42, young, long brown hair – Alenka is a financial expert and head of the main centre-left opposition party Positive Slovenia but she is also a wife and mother of two children. She has a degree in Natural Sciences and Technology and a Masters in Management. The PM candidate has held various positions in public administration but she only entered her actual political life 2 years ago. She began alongside the Governor of Ljubljana, Zoran Janković, in the Positive Slovenia Party, founded for the December 2011 elections. After accusations in January of financial embezzlement, Janković pulled himself out, leaving the reins of the party just to her.
Previously from 2006 she was City Councilwoman for Kranj, her hometown situated near Ljubljana with a population of 55,000. Elected among the Liberal Democrats, Bratušek was part of several pro-market parties before joining Positive Slovenia. “It was not an easy decision to go into politics; it is not a highly esteemed profession,” she herself says on the Positive Slovenia website. The reference is to the obscure image of the corruption scandals that buried several politicians of the country. “I hope and believe – she concludes though – that we can improve this image.”
During the reign of the MEP’s in 2008, when we had not attained a mandate, Alenka Bratušek described herself as “a woman who knows what she wants, decisive, direct and who is not capable of lying and make false promises.” To the Slovenian citizens, today she assure above all she will say no to austerity, no to cuts and no to corruption. On the basis of these three issues the Parliament of Ljubljana gave her the go ahead to form a new government after the vote of no confidence for Janez Janša.
For her now the first challenge is to be able to come to an agreement with the parties to start a new government within 15 days. Zoran Janković was unable to achieve this objective at the beginning of 2012, thus leaving the task of forming a government to his opponent.
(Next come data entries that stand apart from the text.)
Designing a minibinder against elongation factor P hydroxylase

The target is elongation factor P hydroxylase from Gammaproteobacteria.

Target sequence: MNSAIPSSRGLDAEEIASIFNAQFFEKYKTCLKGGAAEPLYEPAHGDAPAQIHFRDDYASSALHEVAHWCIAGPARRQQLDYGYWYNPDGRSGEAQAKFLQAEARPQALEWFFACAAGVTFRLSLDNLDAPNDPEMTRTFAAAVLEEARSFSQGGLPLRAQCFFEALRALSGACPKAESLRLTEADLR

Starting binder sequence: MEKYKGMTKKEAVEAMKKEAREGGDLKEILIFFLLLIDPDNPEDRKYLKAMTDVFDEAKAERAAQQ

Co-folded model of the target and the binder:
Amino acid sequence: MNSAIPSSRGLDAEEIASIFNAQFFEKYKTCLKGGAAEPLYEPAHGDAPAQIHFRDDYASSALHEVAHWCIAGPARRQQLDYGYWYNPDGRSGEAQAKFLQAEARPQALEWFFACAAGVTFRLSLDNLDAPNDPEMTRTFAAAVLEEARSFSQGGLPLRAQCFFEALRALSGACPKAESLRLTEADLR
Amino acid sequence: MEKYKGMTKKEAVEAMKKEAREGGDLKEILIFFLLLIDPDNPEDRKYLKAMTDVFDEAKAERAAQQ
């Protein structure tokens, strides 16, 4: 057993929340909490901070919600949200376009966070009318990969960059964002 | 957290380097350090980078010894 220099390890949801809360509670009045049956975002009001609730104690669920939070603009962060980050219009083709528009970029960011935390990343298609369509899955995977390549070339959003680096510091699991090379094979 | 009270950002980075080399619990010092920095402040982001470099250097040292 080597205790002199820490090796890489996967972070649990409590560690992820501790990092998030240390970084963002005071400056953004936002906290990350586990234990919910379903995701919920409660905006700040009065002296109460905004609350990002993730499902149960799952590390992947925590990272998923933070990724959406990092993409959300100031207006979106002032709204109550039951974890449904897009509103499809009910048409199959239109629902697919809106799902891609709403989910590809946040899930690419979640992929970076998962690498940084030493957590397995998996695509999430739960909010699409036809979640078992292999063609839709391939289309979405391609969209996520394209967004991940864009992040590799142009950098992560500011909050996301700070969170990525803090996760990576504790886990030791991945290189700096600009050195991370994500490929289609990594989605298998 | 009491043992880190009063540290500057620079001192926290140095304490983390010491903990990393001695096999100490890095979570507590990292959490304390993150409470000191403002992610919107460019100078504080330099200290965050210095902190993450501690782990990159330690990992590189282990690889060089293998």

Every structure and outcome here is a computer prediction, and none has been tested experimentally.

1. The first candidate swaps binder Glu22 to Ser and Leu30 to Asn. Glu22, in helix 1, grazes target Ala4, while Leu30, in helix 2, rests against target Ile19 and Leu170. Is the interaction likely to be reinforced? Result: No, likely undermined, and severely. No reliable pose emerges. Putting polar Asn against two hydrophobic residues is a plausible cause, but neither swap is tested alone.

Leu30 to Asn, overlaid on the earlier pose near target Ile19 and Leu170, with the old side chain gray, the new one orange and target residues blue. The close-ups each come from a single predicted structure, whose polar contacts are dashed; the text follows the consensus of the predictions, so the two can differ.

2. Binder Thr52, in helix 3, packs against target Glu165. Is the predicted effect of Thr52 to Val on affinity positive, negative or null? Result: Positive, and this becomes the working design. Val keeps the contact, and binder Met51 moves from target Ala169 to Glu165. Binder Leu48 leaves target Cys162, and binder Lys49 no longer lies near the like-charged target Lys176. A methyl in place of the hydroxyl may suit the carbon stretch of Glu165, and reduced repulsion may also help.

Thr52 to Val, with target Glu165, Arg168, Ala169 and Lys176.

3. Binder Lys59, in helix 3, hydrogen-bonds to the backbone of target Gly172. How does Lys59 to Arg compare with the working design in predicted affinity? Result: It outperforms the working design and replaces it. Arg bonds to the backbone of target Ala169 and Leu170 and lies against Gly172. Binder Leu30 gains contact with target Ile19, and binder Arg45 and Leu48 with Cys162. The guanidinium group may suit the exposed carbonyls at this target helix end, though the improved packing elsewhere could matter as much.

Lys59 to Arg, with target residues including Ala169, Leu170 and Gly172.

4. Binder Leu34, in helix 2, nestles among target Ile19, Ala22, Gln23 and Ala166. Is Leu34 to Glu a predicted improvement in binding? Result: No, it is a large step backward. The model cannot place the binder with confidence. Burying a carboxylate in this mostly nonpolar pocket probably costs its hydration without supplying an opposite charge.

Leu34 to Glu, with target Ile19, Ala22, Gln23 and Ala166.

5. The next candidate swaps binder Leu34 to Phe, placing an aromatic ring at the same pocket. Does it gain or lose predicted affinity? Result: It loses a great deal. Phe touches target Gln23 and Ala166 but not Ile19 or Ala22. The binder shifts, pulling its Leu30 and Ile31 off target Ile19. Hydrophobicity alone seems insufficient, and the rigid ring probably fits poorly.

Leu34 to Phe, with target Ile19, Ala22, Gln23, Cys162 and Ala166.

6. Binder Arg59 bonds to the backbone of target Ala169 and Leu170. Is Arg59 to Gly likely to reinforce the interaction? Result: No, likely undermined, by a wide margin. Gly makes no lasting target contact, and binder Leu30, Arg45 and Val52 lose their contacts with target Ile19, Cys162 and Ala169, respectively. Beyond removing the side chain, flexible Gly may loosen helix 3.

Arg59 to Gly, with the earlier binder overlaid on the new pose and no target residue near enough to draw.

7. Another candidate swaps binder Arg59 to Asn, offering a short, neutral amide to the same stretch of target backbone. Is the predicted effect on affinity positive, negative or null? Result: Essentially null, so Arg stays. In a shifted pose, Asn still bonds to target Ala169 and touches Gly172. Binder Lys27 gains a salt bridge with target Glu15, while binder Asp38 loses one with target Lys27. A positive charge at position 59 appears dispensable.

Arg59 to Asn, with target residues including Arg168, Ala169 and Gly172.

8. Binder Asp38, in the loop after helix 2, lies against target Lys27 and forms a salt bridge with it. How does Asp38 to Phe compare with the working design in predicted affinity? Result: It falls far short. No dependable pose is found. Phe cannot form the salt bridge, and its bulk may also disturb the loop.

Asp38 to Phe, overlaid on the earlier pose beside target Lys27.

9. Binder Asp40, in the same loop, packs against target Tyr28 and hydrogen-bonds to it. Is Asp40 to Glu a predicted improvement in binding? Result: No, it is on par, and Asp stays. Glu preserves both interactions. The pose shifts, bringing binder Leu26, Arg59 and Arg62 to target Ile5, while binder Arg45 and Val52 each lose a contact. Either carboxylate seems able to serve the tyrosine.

The road is uphill but at least achieving political stability, in such a complicated economic time, would be a fundamental achievement, as Sir Graham Watson, President of the Alliance of Liberals and Democrats for Europe, reminds us. “Slovenia cannot afford to be worried about a political crisis; it cannot allow itself to lose the citizens’ confidence.” And to the new government Watson hopes for stability in order to “enact the political and economic reforms necessary to manage the difficult economic challenges.”